L’Eurasie à vélo #11: Jours de Pâques et du travail
Publié le 22/03/2022
Kiev, Ukraine, 1er Mai. Sur une place qui domine le fleuve Dniepr, deux hauts-parleurs diffusent des chants patriotiques. Militaires et civils s’y rendent en masse, un drapeau rouge ou des tulipes à la main. Les vétérans de la « Grande guerre ». tapissés de médailles, ont revêtu leurs plus belles tenues. Un peu plus loin, les bulbes dorés de la cathédrale Sainte-Sophie recueillent les chants fervents des fidèles. L’Ukraine célèbre aujourd’hui la Pâque orthodoxe et les vestiges de la Fête du travail. Quitté une banlieue plutôt sordide de façades lézardées, de vitres remplacées par du plastique, de terrains vagues, de rêves brisés. Route bordée de peupliers. Je file à vive allure grâce au vent complice. Au somment d’une montée, une homme, toutes dents en or dehors, me fait singe de la main. Il vend du poisson séché, que l’on mange volontiers avec une bière. De son side-car embusqué, il tire un jerrycan de smetana (crème) et remplit un de mes bidons. Je lui tends une bouteille de vodka « russkaya ».

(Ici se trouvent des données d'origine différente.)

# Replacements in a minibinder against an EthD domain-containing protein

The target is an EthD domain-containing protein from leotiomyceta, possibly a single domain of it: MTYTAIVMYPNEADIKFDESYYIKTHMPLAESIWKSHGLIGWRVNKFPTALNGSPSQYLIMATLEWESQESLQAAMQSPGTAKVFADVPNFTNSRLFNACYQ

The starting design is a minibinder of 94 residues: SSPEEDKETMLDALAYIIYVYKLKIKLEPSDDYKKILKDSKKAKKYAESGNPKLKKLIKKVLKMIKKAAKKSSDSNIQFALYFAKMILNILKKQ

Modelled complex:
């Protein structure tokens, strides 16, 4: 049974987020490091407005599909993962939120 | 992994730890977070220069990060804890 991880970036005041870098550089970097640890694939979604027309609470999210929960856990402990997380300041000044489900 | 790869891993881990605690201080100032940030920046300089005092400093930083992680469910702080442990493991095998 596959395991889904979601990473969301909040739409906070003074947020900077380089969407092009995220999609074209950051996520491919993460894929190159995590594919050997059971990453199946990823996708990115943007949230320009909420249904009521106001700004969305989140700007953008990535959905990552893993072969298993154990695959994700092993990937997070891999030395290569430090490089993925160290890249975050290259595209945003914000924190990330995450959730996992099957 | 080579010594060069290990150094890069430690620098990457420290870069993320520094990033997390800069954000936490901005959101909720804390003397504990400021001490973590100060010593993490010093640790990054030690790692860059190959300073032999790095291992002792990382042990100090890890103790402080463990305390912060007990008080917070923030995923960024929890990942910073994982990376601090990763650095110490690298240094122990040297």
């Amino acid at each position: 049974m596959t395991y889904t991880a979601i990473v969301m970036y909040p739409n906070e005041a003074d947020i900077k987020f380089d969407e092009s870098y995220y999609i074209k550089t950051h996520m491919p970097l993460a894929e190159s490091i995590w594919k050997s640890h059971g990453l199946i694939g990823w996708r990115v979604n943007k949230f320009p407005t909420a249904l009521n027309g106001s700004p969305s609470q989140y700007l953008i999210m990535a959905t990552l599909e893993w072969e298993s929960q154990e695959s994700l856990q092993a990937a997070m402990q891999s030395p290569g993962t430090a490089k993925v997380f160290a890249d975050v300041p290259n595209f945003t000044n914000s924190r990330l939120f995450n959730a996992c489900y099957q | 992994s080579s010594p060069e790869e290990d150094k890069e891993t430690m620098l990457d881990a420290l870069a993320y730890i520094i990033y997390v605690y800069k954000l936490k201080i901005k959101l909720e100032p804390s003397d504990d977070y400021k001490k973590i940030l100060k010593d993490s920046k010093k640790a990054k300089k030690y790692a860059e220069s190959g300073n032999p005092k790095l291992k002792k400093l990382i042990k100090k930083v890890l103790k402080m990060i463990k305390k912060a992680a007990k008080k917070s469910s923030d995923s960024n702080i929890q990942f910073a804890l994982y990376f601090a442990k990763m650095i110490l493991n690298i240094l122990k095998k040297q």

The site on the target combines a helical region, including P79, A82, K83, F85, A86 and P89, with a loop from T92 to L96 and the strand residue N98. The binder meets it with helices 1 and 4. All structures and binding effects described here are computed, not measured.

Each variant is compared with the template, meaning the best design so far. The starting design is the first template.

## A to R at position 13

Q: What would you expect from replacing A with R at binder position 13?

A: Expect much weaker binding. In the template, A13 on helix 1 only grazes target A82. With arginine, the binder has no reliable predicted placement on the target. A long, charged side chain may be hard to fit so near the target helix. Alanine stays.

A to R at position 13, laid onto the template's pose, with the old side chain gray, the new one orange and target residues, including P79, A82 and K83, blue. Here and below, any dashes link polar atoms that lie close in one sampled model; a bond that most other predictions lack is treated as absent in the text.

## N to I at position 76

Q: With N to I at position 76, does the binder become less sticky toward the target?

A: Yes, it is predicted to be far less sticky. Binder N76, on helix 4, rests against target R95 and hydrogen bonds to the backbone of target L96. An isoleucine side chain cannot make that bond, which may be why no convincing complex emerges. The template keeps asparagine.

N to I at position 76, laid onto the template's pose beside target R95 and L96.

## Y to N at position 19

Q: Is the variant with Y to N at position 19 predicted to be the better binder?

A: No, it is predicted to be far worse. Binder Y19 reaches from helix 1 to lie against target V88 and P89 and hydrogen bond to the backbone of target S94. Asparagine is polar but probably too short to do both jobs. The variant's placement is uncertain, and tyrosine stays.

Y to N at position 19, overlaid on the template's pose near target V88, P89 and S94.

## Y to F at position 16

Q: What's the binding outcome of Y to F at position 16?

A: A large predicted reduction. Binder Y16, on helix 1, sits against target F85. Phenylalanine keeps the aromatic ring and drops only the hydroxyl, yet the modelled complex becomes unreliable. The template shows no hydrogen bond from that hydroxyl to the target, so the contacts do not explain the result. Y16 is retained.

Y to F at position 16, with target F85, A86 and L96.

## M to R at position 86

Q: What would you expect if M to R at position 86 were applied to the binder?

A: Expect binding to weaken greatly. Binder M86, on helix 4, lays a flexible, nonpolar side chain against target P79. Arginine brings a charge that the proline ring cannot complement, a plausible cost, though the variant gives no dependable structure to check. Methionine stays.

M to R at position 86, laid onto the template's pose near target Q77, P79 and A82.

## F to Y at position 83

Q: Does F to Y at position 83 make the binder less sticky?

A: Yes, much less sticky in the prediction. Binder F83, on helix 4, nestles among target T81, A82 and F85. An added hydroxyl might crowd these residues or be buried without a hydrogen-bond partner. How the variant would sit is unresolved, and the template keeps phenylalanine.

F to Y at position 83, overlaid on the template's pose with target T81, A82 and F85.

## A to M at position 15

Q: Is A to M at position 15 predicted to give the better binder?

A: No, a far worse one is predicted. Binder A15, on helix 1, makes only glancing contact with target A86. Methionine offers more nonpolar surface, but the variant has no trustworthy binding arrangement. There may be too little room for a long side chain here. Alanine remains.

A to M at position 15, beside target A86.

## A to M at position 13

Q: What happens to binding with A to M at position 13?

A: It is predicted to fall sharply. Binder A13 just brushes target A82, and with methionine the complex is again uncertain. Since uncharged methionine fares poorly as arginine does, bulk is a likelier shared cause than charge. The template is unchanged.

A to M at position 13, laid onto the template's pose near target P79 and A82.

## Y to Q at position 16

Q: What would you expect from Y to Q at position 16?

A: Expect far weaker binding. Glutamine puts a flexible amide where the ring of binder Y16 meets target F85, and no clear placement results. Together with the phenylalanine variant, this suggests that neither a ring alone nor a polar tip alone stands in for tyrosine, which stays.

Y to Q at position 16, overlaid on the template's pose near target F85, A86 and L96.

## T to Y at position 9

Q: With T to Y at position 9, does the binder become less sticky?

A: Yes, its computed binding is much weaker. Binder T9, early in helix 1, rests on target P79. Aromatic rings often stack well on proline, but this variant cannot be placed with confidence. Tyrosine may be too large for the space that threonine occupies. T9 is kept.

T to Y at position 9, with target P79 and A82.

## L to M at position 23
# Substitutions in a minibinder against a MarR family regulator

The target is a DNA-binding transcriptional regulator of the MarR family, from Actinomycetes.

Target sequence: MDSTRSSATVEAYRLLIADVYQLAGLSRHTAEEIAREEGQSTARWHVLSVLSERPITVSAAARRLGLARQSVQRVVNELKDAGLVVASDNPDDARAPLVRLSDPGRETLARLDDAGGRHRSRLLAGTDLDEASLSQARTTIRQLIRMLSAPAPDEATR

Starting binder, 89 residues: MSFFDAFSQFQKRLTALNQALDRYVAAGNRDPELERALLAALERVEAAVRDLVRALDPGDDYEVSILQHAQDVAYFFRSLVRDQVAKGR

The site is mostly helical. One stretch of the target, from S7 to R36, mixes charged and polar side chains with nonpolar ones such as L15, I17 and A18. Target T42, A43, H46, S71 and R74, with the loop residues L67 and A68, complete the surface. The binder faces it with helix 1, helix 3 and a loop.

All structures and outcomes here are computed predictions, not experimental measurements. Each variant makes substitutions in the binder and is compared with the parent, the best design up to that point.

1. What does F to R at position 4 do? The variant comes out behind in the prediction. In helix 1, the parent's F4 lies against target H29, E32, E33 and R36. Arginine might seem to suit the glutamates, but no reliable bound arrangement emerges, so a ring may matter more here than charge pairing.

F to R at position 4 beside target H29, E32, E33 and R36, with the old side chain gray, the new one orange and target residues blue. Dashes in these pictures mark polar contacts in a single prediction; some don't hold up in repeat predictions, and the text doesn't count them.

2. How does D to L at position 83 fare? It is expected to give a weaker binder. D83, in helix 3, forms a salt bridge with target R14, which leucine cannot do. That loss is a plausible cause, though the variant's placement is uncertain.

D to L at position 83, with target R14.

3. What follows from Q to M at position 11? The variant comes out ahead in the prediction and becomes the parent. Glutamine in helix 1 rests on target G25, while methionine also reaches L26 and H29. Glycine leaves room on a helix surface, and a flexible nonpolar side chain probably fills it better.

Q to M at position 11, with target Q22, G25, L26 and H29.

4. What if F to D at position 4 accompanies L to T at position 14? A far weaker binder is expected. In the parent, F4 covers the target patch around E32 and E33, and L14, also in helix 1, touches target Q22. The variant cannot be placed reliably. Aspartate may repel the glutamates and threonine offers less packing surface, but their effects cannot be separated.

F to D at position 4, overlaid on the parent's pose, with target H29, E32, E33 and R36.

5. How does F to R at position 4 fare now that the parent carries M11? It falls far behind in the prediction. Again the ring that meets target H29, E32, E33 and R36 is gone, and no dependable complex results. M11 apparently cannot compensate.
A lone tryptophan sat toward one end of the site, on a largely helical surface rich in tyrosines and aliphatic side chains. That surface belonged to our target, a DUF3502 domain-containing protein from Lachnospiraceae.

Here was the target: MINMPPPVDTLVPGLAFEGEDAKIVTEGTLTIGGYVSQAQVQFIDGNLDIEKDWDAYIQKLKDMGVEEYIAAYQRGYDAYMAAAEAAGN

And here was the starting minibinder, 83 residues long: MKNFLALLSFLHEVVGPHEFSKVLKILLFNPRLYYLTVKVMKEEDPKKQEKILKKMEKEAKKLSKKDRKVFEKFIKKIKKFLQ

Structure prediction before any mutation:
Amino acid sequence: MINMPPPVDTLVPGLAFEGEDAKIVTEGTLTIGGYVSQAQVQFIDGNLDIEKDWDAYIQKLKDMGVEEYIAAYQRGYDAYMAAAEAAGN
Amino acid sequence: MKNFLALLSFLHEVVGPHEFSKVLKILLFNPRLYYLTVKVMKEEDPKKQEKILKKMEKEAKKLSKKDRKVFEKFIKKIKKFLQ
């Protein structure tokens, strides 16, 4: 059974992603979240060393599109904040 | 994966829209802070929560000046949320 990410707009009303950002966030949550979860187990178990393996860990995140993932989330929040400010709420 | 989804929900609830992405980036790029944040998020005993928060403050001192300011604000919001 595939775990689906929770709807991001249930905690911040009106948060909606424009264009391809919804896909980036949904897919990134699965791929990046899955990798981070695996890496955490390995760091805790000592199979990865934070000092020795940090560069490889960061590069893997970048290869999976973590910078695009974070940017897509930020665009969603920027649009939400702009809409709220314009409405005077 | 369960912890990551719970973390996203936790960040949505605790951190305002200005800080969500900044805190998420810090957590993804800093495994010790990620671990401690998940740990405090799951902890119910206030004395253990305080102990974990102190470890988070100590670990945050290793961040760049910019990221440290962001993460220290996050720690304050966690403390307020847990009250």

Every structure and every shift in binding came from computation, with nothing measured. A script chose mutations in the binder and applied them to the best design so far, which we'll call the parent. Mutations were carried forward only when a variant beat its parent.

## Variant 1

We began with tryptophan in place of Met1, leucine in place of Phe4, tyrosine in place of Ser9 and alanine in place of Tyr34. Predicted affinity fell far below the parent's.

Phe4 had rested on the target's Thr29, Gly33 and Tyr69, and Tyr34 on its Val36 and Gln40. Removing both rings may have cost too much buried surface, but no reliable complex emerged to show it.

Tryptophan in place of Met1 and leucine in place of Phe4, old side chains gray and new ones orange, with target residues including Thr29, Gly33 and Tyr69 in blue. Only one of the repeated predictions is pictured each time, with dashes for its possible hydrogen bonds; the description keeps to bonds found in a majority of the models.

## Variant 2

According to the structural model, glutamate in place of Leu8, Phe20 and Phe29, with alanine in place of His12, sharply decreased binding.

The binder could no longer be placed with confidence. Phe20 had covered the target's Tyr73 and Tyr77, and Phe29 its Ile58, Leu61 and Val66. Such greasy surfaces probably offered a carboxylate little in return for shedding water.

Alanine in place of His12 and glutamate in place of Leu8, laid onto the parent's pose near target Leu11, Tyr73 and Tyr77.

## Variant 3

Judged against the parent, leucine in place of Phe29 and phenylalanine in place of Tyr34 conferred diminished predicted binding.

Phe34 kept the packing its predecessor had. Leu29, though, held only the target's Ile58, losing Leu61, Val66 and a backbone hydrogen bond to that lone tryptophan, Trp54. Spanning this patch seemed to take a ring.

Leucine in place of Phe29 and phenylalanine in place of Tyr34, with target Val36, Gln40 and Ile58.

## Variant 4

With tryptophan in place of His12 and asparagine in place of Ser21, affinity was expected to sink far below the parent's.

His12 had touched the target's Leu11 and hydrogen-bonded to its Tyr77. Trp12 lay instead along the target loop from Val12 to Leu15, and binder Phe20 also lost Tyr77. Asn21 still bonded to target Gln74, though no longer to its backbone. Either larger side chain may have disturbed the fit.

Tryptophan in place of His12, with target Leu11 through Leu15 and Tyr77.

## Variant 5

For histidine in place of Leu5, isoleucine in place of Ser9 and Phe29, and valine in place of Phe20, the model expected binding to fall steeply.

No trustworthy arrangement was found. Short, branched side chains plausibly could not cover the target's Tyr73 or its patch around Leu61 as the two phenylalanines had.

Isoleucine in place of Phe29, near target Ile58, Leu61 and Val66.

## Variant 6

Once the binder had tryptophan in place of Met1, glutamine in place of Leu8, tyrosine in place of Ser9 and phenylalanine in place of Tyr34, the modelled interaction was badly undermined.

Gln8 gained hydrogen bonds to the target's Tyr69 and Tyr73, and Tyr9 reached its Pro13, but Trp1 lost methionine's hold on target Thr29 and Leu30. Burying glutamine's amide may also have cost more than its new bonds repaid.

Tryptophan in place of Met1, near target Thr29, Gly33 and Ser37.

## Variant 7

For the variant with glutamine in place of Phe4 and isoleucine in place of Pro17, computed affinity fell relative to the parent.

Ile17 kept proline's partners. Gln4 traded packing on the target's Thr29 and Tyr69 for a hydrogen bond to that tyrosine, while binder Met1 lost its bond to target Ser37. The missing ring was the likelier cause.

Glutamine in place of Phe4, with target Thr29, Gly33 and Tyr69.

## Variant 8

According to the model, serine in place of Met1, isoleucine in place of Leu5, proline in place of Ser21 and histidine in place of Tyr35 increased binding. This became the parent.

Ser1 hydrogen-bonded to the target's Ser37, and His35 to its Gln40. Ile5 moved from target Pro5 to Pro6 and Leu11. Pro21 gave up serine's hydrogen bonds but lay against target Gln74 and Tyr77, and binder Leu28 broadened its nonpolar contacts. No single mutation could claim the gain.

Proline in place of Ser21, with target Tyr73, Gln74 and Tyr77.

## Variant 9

Traversés de nombreux isthmes, fouettés par les vents, bordés de roseaux où des pêcheurs jettent leurs cannes dans le Dniepr, ce fleuve de 2200 km dont je suivrai le cours tranquille jusqu’à la mer Noire. Je trouve refuge dans les restaurants, de piètres cahutes au diapason d’une radio. Bien vite accueilli autour d’une table, serrés les uns contres les autres à « taper » dans les innombrables plats froids (oeufs, lard, pain de Pâques fourré à la viande) à parler bruyamment. Atmosphère égayée par les verres toujours pleins et subitement vides de vodka, vin et bière. Un accordéoniste entame une série de chansons. En Ukraine,comme en Russie, chacun est capable de gratter la guitare et connaît les chansons populaires.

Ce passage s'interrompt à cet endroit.